20170126

Dissociation between sustained single-neuron spiking β-rhythmicity and transient β-LFP oscillations in primate motor cortex

Some of my thesis work has just been published!

Rule et al. 2017 explores the neurophysiology of beta (β) oscillations in primates, especially how single-neuron activity relates to population activity reflected in local field potentials (a.k.a. "brain waves").

β (~20 Hz) oscillations occur in frontal cortex. We've known about them for about a century, but still don't understand how they work or what they do. β-wave activity is related to "holding steady", so to speak.

β is dysregulated in Parkinson's, in which movements are slowed or stopped. β is also reduced relative to slow-wave activity (θ) in ADHD, a disorder associated with motor restlessness and hyperactivity.

I looked at β oscillations during movement preparation, where β seems to play a role in stabilizing a planned movement. We found that single neurons had very little relationship to the β-LFP brain waves. However! This appears to be for a good reason: the firing frequencies of neurons store information about the upcoming movement, and so are diverse and cannot lock to a single frequency.

Anyone who's played in an orchestra knows that when notes are just slightly out of tune, you get interference patterns called beats. The same thing is happening in the brain, where many neurons firing at slightly different "pitches" cause β-LFP fluctuations, even though the underlying neural activity is constant.

This result provides a new explanation for how β-waves can appear as "transients" during motor steady-state: the fluctuations are cased by "beating", rather than changes in the β activity in the individual neurons.
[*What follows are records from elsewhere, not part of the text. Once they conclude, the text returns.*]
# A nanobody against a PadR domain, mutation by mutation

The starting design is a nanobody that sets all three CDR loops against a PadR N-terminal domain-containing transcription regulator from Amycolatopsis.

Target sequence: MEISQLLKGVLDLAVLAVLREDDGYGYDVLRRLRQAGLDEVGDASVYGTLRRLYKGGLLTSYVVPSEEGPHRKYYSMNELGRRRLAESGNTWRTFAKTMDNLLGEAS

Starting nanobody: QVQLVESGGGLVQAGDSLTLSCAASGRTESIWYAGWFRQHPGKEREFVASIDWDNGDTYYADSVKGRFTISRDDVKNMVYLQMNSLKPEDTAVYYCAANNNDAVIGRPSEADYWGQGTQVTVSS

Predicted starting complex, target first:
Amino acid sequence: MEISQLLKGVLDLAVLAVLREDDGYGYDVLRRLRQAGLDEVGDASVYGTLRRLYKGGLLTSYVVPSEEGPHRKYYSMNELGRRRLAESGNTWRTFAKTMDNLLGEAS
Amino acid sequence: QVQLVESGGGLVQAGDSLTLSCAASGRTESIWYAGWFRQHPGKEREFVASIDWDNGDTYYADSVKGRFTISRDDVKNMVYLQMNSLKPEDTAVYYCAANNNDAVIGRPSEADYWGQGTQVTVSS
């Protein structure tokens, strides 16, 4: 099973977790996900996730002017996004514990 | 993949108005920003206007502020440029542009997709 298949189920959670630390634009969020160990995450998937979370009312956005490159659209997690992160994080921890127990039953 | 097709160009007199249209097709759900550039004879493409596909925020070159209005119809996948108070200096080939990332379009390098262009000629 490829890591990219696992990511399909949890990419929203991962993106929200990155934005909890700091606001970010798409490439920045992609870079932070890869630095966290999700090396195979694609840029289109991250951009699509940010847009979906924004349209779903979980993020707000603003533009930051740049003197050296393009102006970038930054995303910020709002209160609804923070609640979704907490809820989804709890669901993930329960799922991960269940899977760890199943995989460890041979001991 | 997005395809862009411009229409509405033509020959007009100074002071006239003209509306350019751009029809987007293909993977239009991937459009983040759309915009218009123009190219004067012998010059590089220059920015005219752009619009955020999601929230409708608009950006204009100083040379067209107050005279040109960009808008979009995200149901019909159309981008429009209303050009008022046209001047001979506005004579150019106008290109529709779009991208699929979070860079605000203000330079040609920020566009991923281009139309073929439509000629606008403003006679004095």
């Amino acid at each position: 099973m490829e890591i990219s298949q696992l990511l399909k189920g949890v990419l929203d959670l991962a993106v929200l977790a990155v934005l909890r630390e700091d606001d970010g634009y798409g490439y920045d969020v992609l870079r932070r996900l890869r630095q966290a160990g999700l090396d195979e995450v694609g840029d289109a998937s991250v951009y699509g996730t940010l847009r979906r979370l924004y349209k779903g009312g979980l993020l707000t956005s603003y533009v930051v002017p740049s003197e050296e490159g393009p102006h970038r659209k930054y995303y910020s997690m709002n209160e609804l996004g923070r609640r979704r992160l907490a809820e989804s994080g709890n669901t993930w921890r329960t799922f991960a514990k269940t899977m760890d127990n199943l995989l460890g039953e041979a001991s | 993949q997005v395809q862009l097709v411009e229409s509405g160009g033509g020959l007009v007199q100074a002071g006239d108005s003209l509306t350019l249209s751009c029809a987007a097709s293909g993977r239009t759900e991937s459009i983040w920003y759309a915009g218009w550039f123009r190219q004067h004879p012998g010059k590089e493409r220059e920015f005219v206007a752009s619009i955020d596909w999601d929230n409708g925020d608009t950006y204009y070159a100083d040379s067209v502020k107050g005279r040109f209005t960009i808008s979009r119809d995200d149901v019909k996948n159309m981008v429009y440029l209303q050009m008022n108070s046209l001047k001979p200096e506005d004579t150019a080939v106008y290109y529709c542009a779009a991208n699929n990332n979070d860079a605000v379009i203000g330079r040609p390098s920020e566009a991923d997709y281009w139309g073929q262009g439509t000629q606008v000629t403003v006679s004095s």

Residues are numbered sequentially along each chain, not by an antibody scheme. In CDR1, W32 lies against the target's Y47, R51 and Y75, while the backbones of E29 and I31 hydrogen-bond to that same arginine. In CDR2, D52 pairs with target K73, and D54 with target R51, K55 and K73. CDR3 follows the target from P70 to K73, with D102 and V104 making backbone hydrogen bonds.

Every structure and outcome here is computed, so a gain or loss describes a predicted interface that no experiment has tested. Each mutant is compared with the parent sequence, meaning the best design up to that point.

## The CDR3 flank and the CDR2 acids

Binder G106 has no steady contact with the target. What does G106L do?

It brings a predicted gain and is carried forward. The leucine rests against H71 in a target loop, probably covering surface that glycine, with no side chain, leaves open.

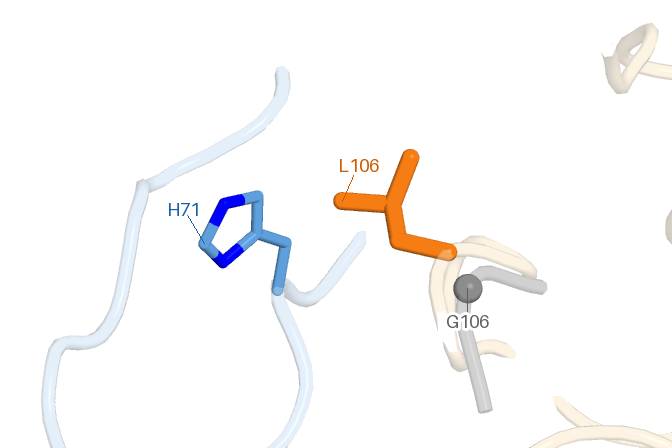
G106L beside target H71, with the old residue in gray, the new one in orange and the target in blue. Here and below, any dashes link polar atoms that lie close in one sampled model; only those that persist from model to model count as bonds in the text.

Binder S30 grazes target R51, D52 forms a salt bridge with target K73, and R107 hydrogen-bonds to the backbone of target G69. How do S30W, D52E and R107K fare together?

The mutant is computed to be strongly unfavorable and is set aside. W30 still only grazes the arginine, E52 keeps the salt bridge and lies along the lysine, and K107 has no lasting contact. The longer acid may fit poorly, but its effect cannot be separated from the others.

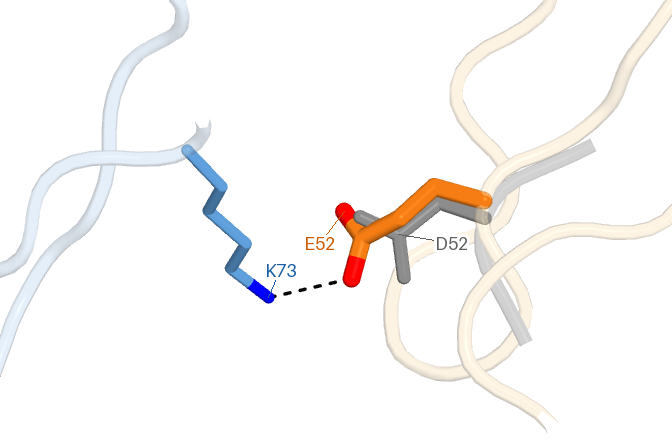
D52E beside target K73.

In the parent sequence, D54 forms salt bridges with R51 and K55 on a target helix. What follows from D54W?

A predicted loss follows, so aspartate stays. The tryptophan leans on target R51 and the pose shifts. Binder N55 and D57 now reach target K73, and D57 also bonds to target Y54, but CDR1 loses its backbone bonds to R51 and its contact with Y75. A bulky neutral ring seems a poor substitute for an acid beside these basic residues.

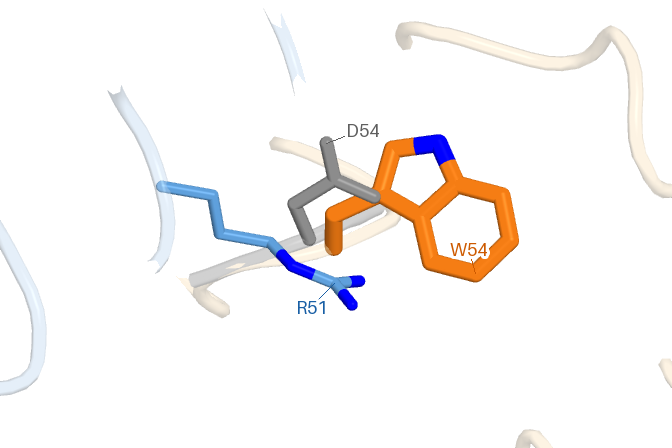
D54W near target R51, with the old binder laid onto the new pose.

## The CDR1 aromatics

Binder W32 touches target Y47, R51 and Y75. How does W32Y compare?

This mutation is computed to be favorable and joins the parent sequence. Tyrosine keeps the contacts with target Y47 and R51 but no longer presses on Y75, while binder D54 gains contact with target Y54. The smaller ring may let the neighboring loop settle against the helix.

This differs from the prevailing theory for the origin of β transients in more posterior brain regions.

Optogenetic Stimulation Shifts the Excitability of Cerebral Cortex from Type I to Type II: Oscillation Onset and Wave Propagation

A new paper by Stewart Heitmann et al. could help us understand what happens when we stimulate cerebral cortex in primates using optogenetics. Modeling how the brain responds to stimulation is important for learning how to use this new technology to control neural activity.

Optogenetic stimulation elicits gamma (~50 Hz) oscillations, the amplitude of which grows with the intensity of light stimulation. However, traveling waves away from the stimulation site also emerge.

It's difficult to reconcile oscillatory and traveling-wave dynamics in neural field models, but Heitmann et al. arrive at a surprising and testable prediction: the observed effects can be explained by paradoxical recruitment of inhibition at low levels of stimulation, which changes cortex from a wave-propagating medium to an oscillator. (Excitation later overwhelms inhibition, giving rise to the observed gamma oscillations.)